Gaddafi forces pushed to southern outskirts of Libyan capital following street-to-street rebel onslaught.

Tripoli

A street-by-street rebel onslaught has pushed the remnants of Muammar Gaddafi’s army to the southern outskirts of Tripoli, securing nearly all of the capital and closing in on victory.

By late Friday, rebel troops using automatic weapons and trucks mounted with anti-aircraft guns and field artillery had control of the Abu Salim district and was pushing further south, into the Salaheddin and Tartouk areas.

The fiercest remaining pocket of resistance was in Tartouk, around the barracks of the Khamis Brigade, considered Gaddafi’s best-trained fighting force.

At around 7 pm, a crowd of civilians and rebels near the barracks scattered under rifle fire coming from nearby residential buildings.

Rebels responded in force, turning their guns in the direction of suspected snipers and blasting chunks out of the buildings’ concrete facades.

More loyalist fire came from other directions and the barracks, indicating that rebels were still battling for control of one of the final bastions of Gaddafi’s military power in the capital.

Hospitals under siege

The fighting has triggered a humanitarian crisis with hospitals struggling to cope with the flood of wounded as supplies run scarce.

The putrefying bodies of around 80 people were found in a hospital on Friday, apparently the unlucky victims of fighting that prevented the wounded from being treated, reported AFP news agency.


Tripoli hospitals struggle to cope with injuries

Doctors at the hospital in Abu Salim said snipers loyal to Gaddafi kept new patients and health care workers away from the facility.

A lack of supplies, nurses and surgeons has contributed to the difficulties in dealing with the injured.

“It is a disaster,” said medical-student-turned-nurse Mohammed Yunis.

“There is no more medicine in the hospital, no more medical personnel.

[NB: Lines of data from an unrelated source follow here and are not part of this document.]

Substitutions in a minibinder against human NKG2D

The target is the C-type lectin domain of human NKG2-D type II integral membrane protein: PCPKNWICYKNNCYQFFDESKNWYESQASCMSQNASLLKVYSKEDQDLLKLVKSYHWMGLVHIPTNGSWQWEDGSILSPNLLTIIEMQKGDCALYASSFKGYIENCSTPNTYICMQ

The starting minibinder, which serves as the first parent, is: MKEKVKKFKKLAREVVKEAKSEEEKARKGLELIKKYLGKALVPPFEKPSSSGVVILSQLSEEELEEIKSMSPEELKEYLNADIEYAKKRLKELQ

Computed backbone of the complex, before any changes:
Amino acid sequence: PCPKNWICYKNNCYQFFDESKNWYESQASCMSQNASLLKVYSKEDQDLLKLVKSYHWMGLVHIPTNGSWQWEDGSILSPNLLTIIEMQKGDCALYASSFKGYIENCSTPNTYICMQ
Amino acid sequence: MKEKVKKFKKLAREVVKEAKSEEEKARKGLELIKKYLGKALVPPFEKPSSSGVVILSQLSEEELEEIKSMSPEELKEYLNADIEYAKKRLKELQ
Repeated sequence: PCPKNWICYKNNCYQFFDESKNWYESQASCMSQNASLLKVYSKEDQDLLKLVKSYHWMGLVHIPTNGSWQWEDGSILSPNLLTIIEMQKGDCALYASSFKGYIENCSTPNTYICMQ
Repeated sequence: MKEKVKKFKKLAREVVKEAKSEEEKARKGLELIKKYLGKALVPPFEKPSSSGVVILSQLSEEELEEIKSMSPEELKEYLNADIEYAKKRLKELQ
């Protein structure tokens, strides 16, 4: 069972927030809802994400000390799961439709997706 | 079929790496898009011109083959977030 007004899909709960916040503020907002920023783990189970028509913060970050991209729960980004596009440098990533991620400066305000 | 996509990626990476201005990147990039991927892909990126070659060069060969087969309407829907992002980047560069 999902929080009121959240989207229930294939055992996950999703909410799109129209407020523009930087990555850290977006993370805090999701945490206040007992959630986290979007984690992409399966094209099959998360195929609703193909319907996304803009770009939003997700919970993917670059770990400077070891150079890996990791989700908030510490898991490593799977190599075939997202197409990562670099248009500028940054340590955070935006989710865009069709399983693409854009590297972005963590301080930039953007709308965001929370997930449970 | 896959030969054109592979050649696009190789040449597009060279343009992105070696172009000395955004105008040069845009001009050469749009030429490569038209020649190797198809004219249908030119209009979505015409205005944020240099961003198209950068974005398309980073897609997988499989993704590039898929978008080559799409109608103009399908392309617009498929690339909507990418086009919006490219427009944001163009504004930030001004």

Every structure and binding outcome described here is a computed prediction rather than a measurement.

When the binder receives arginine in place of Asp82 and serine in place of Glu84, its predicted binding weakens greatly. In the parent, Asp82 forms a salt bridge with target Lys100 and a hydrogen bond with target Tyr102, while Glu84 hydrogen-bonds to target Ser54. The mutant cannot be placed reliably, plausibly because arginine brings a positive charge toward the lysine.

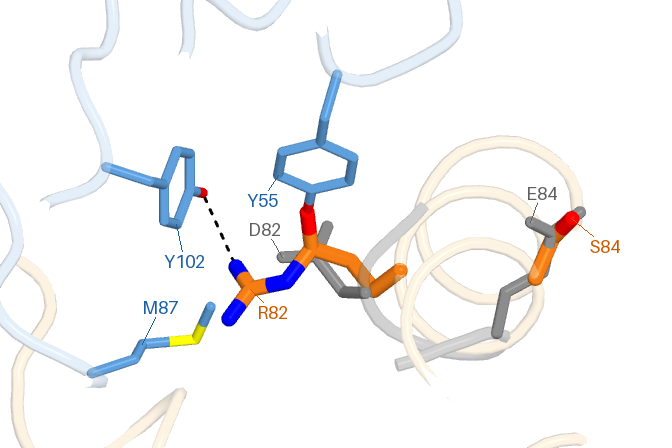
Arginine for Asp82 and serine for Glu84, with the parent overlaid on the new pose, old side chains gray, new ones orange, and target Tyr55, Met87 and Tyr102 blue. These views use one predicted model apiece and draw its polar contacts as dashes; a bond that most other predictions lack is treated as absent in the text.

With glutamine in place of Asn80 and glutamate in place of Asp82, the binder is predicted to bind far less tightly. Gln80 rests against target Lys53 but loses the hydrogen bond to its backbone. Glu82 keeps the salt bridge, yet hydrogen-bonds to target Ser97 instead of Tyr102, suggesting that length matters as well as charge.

They all left for fear of the snipers.”

Yunis said numerous bodies had already been removed from the hospital.

“There have been hundreds of deaths (in Tripoli) in recent days,” he said, visibly shaken.

NATO targets Sirte

Elsewhere in the country, British warplanes struck a large bunker in Gaddafi’s hometown of Sirte, as NATO turned its attention to loyalist forces battling advancing Libyan rebels in the area, according to the Associated Press news agency. 

In London, Liam Fox, the defence secretary, said some elements of the Gaddafi regime were in Sirte “where they are still continuing to wage war on the people of Libya”. 

He said NATO would continue to strike at the Gaddafi’s forces’ military capability. 

“The regime needs to recognize that the game is up,” Fox said.

The rebels have offered a reward to anyone who kills or captures the 69-year-old Gaddafi, whose whereabouts and those of his powerful sons remain unknown.

Despite the ongoing clashes, Sean Foley, a scholar at the Institute of Islamic Thought and Civilisation in Malaysia, said the rebels had overcome hurdles in six months to remove a “well-entrenched” regime.

“This is an opposition force that only six months ago didn’t exist,” he told Al Jazeera.

“Over the last six months it has built an impressive array of allies around the world, and it’s fought a war on the ground against a well-entrenched, well-financed and well-thought out opposition and government.

“This opposition and government-in-waiting has been extremely impressive. It seems to be only a matter of time before they finish what they need to do.”